Research
My research sits at the intersection of AI in healthcare, medical data science, and translational biomedical applications. I am interested in building machine learning systems that solve real problems for clinicians, microbiologists, and biomedical researchers, rather than optimizing methods in isolation from practice.
Across projects and application domains, my work is organized around three connected goals:
- Integrating multimodal health data to support clinically meaningful decisions.
- Developing trustworthy biomedical AI that experts can understand, evaluate, and use.
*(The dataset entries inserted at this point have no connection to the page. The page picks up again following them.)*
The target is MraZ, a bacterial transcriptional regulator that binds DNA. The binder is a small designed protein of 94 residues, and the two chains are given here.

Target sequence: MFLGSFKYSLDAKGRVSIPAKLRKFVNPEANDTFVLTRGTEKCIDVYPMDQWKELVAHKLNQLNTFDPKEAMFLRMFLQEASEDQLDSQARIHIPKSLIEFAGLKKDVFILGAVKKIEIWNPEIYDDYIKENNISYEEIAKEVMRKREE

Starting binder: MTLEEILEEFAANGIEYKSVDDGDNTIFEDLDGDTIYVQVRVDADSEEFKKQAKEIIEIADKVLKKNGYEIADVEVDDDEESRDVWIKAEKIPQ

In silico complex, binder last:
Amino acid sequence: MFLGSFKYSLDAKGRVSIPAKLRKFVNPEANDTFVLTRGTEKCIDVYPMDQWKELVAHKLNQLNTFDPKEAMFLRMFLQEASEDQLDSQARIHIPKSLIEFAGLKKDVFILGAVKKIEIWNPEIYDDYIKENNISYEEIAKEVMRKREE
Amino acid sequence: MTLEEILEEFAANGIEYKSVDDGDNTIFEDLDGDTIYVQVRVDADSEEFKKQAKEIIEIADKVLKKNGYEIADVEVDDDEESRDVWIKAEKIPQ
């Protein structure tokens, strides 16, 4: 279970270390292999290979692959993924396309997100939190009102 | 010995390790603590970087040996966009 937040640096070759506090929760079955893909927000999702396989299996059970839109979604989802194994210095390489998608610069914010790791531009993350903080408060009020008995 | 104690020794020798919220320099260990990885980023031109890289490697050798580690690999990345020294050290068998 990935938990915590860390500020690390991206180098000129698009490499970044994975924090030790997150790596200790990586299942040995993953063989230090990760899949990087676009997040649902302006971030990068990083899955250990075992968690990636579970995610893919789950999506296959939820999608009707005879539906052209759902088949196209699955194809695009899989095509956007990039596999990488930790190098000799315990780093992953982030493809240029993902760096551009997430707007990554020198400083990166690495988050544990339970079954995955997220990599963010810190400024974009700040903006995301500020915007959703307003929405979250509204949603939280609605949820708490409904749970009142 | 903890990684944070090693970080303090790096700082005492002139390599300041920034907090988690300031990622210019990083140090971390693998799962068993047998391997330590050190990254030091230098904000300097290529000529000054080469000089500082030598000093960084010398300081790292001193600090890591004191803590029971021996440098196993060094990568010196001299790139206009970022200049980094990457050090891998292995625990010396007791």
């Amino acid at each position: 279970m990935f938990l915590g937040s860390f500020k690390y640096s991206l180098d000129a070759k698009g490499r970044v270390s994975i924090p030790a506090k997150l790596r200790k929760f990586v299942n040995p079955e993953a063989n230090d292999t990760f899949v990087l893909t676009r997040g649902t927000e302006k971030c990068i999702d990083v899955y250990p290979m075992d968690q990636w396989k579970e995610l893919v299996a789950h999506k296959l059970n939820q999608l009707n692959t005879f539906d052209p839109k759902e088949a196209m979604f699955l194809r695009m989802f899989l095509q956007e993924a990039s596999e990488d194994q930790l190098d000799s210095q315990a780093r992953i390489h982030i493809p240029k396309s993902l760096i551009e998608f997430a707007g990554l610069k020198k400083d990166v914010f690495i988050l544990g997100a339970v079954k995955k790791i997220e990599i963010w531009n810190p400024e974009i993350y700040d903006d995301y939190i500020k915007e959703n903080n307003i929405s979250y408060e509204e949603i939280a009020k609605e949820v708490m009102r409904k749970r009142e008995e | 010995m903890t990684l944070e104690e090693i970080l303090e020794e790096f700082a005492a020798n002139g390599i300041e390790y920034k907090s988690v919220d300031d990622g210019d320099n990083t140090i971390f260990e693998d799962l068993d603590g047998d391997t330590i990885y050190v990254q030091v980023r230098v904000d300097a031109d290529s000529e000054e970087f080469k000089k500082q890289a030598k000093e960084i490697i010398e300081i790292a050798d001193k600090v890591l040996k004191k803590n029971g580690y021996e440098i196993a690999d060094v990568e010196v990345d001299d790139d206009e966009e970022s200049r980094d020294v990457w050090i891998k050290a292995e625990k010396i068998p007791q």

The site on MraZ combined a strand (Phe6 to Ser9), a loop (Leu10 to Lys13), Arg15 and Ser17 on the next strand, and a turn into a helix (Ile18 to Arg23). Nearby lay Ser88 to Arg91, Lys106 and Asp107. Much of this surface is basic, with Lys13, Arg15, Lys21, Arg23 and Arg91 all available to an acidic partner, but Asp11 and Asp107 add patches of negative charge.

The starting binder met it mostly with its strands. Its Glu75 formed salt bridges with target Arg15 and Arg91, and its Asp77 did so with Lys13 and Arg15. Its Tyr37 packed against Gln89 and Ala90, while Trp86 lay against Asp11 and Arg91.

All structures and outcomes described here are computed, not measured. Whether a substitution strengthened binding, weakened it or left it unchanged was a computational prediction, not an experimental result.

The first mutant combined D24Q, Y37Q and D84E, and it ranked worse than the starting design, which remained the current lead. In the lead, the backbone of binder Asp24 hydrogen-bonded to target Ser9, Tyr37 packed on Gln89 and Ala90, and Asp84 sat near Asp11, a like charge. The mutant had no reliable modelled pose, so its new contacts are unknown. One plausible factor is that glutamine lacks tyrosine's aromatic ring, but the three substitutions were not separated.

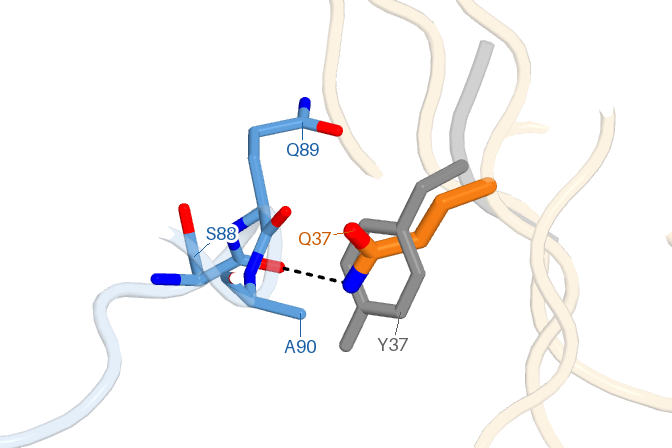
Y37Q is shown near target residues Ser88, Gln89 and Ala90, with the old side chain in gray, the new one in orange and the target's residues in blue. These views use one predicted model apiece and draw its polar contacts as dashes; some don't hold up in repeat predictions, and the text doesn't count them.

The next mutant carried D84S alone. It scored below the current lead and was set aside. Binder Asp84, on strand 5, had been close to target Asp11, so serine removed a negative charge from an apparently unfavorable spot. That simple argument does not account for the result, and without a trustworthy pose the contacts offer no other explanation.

- Releasing open-source software and public data resources that make advanced AI methods easier to adopt.
Research Themes
Multimodal Clinical Decision Support
My current work in microbiology focuses on using machine learning to support surveillance, outbreak detection, organism characterization, and antimicrobial-resistance-related tasks from routine clinical data. I am particularly interested in combining sources such as MALDI-TOF mass spectra, metadata, and expert knowledge in ways that are useful in real diagnostic workflows.
Representative outputs:
- MARISMa: a routine MALDI-TOF MS database from 2018 to 2024 and the associated public dataset
- Automatic antibiotic resistance prediction in Klebsiella pneumoniae based on MALDI-TOF mass spectra
- Automatic Discrimination of Species within the Enterobacter cloacae Complex Using MALDI-TOF MS and Supervised Algorithms
- Automated web-based typing of Clostridioides difficile ribotypes via MALDI-TOF MS
- Automatic surveillance of Escherichia coli bacteriological strains within clinical settings
Trustworthy AI for Biomedical Applications
I work on applied machine learning across multiple health domains, including microbiology, speech, cardiology, and medical imaging. I see this breadth as part of a unified agenda: building AI systems that are useful under real biomedical constraints, especially when data are heterogeneous, limited, noisy, or difficult to interpret.
Representative outputs:
- MARTA: a model for the automatic phonemic grouping of the parkinsonian speech
- Exploring the Power of Photoplethysmogram Matrix for Atrial Fibrillation Detection with Integrated Explainability
- Automatic semantic segmentation of the osseous structures of the paranasal sinuses
- Bayesian automatic screening of pneumonia and lung lesions localization from CT scans
Open-Source Software and Data Resources
An important part of my work is turning research outputs into reusable resources. I care about tools and datasets that help health professionals and biologists use AI more effectively, more transparently, and with less technical overhead.
Representative resources:
Current Directions
- AI for microbiology workflows. I am currently developing an AST application as an open and reusable decision-support tool built around practical microbiology needs.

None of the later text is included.